On Tuesday, the Ohio State Medical Association, Ohio's
largest doctors' group, said the wording of the provision could keep
physicians from complying with mandates for public-health reporting.
"The OSMA strongly believes that physicians should have
access to all of the relevant information needed to deliver
high-quality medical care to their patients," senior director of
government relations Tim Maglione wrote in a letter to Public Utilities
Chairman Peter Stautberg. "This information also needs to be shared with
other medical providers who are contributing to caring for a patient."
The association urged lawmakers to clarify the
provision so that chemical trade secrets can be shared with public
health and regulatory agencies. Environmental groups testified earlier
the wording could also prevent doctors from sharing chemical information
with first responders to chemical spills at well sites.
Ohio Department of Natural Resources spokesman Carlo
LoParo said the legislation makes proprietary chemical information from
drillers available to doctors for the first time. He said medical
professionals responding today to a plant explosion or chemical spill
would not receive as much information as will be made available from
drillers.
Well operators are generally required under the bill to
report the chemicals they are using in the hydraulic fracturing, or
fracking, the high pressure drilling technique used to blast chemical
laced water into shale formations to release oil and gas resources.
Chemical reports on file with the state
list each chemical's trade name, supplier, purpose, ingredients,
identifying code, and percentage within the fracking fluid. In certain
instances, the word "proprietary" is used in place of ingredients or an
identifying code.
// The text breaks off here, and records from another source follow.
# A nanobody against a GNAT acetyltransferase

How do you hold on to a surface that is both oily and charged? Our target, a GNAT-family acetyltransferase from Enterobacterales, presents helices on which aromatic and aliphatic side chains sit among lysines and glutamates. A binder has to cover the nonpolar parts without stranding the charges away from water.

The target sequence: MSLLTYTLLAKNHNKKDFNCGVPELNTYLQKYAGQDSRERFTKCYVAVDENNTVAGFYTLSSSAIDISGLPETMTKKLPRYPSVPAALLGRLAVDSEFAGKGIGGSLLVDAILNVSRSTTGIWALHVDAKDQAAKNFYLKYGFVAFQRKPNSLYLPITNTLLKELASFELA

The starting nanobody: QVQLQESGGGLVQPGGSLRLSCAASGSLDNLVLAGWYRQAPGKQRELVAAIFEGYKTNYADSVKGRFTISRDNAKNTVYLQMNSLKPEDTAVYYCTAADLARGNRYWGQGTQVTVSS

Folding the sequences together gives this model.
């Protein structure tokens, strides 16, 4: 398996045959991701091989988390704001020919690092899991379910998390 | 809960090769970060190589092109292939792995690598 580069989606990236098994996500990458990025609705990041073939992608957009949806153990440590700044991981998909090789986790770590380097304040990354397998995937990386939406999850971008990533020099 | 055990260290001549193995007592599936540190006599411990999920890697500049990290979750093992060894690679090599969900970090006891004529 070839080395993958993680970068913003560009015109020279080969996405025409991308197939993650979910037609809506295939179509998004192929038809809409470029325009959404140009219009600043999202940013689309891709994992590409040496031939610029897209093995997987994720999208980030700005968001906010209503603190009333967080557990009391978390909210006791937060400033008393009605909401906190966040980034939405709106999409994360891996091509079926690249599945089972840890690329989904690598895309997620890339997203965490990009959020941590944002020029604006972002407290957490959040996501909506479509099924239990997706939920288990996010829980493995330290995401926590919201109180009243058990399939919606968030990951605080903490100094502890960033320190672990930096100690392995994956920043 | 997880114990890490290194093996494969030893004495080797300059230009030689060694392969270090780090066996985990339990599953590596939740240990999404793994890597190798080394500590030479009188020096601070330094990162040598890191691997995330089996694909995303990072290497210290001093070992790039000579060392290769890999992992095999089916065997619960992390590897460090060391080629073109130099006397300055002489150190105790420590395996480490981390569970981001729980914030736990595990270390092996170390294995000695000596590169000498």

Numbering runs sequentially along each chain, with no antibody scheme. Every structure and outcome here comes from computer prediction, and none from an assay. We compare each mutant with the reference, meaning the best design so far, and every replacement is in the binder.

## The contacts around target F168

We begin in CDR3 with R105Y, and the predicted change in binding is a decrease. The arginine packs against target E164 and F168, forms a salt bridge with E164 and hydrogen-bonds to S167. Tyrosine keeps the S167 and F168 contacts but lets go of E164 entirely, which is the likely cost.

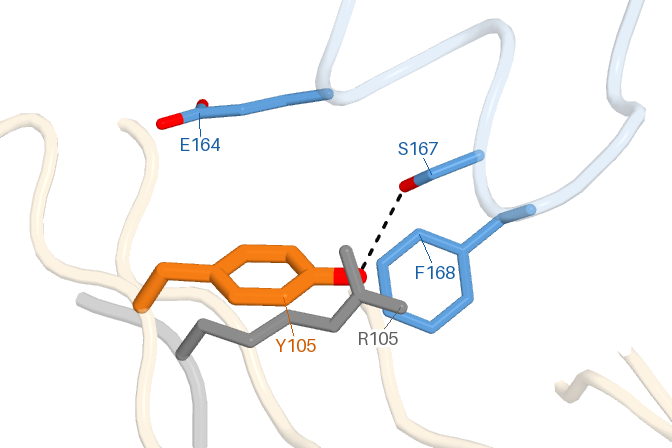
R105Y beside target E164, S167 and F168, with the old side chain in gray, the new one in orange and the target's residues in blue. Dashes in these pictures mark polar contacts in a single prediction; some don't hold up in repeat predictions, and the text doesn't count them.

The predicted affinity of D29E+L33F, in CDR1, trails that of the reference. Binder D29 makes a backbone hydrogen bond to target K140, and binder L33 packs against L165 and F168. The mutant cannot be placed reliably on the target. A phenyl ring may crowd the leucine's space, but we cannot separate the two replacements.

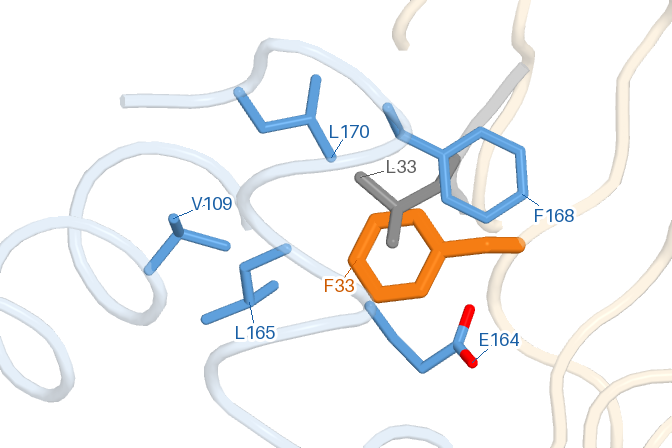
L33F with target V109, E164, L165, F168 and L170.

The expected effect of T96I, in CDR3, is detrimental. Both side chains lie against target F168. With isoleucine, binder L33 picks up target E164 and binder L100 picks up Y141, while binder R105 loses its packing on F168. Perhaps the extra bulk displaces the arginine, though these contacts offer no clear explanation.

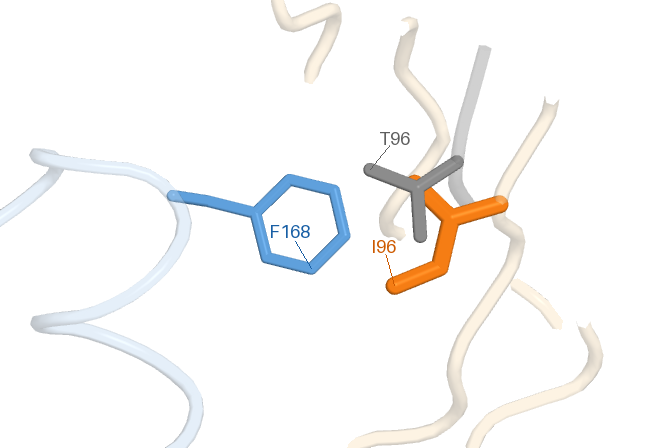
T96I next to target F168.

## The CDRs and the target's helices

The purpose and percentage are still listed.
Similar limits on medical professionals have become law
in Pennsylvania and other drilling states. The rules are distinct from
new chemical disclosure guidelines in the Ohio bill.
The Ohio legislative committee continued to debate the
provision, part of a wide-ranging energy bill, on Tuesday. A committee
vote was expected to come Wednesday.
Maglione said he was hopeful the committee would make the association's proposed changes to the bill before it clears committee.
"Doctors are permitted to get that information, which
is a good thing," he said. "But the second provision says you can't do
anything else with it. So what we're asking is for clarification."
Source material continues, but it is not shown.